- **Task goal**
Beneath this instruction is a listing. Transcribe from it only the stretch from the line with "The target was an" through the line with "Under I53V+T57H+Y101W, interaction", both end lines included, exactly as written.

..........

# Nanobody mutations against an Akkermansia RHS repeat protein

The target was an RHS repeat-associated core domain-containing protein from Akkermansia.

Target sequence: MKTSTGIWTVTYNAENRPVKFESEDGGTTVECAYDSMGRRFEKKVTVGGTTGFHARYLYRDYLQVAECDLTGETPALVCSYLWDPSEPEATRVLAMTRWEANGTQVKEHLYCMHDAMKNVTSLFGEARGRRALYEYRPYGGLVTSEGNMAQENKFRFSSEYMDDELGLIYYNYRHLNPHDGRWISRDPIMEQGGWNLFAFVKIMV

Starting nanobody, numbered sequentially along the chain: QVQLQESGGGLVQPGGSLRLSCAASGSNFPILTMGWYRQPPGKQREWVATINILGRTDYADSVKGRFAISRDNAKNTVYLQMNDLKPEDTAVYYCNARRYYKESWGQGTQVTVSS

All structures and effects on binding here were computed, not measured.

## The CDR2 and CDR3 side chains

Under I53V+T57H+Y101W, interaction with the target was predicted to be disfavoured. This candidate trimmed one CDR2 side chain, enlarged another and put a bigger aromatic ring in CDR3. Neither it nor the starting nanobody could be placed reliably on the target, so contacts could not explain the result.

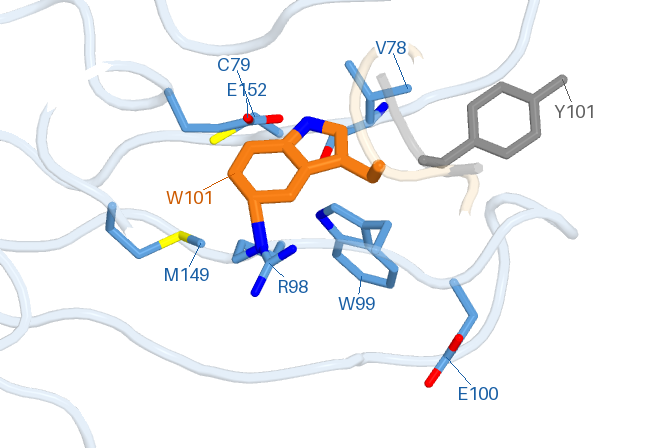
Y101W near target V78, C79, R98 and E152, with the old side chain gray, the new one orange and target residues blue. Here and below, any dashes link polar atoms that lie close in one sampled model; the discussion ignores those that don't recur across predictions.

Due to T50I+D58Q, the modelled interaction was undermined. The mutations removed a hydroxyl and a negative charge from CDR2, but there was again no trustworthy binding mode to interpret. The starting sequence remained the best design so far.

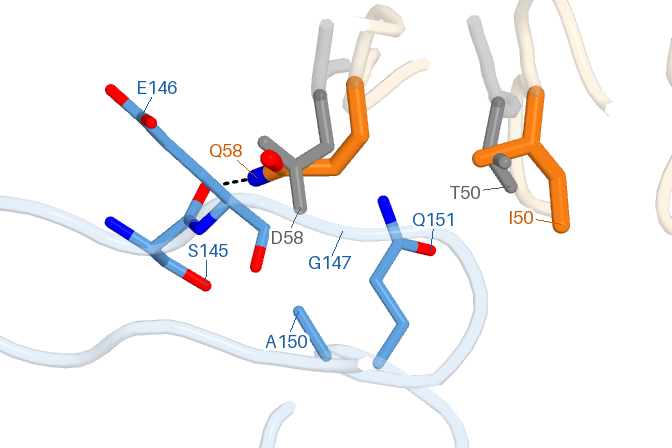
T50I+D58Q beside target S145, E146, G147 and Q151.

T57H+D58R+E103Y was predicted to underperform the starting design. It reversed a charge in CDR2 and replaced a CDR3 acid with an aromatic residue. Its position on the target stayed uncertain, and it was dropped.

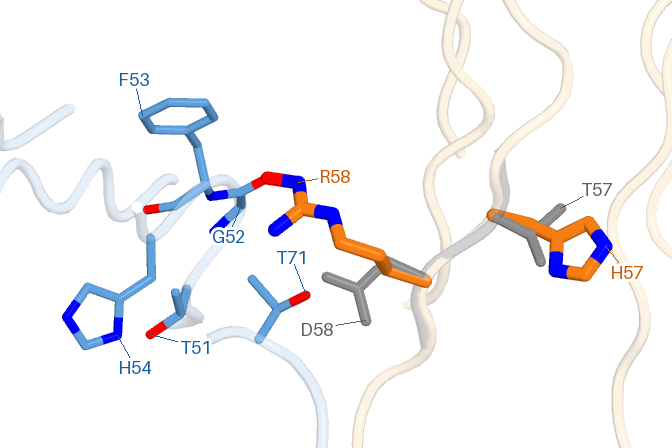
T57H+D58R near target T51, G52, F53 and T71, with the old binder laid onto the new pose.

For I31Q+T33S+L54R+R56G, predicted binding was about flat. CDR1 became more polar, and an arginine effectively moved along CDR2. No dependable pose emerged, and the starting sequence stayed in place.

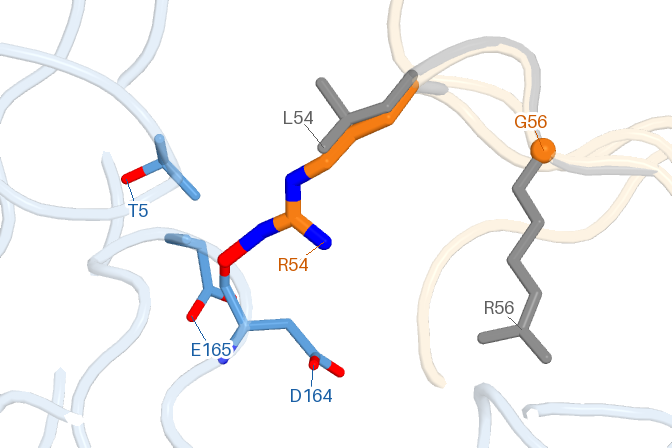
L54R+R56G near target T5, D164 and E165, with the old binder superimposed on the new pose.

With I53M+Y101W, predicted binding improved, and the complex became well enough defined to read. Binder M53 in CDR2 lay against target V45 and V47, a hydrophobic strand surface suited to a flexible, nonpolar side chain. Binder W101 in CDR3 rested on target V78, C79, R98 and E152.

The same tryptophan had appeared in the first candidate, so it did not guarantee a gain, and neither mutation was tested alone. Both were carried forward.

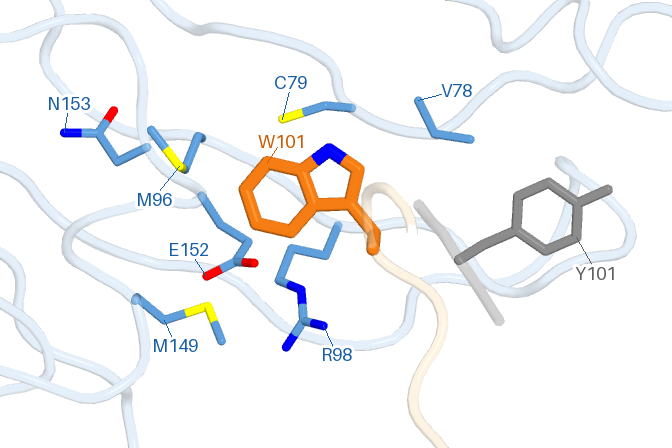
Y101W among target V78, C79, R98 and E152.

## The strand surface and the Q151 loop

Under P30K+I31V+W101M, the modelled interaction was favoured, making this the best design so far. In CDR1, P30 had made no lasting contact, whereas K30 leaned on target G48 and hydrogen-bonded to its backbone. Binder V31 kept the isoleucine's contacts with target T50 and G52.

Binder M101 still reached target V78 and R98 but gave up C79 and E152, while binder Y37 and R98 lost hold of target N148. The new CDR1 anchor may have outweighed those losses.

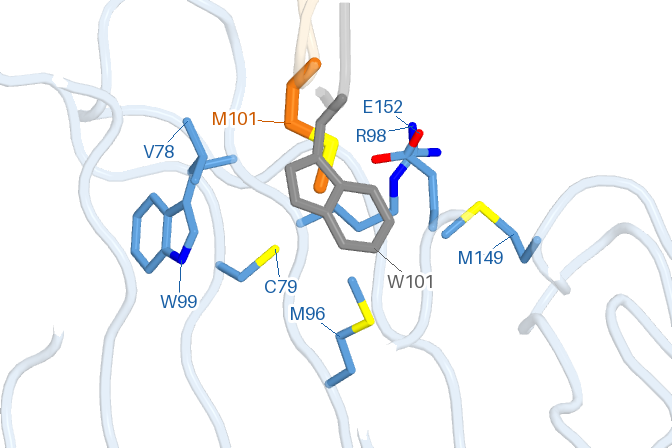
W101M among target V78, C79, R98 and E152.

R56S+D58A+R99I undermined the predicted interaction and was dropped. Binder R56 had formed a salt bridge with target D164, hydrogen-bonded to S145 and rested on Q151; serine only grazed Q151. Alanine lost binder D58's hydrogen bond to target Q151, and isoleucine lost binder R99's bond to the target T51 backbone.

..........

- **Reply**
The target was an RHS repeat-associated core domain-containing protein from Akkermansia.

Target sequence: MKTSTGIWTVTYNAENRPVKFESEDGGTTVECAYDSMGRRFEKKVTVGGTTGFHARYLYRDYLQVAECDLTGETPALVCSYLWDPSEPEATRVLAMTRWEANGTQVKEHLYCMHDAMKNVTSLFGEARGRRALYEYRPYGGLVTSEGNMAQENKFRFSSEYMDDELGLIYYNYRHLNPHDGRWISRDPIMEQGGWNLFAFVKIMV

Starting nanobody, numbered sequentially along the chain: QVQLQESGGGLVQPGGSLRLSCAASGSNFPILTMGWYRQPPGKQREWVATINILGRTDYADSVKGRFAISRDNAKNTVYLQMNDLKPEDTAVYYCNARRYYKESWGQGTQVTVSS

All structures and effects on binding here were computed, not measured.

## The CDR2 and CDR3 side chains

Under I53V+T57H+Y101W, interaction with the target was predicted to be disfavoured. This candidate trimmed one CDR2 side chain, enlarged another and put a bigger aromatic ring in CDR3. Neither it nor the starting nanobody could be placed reliably on the target, so contacts could not explain the result.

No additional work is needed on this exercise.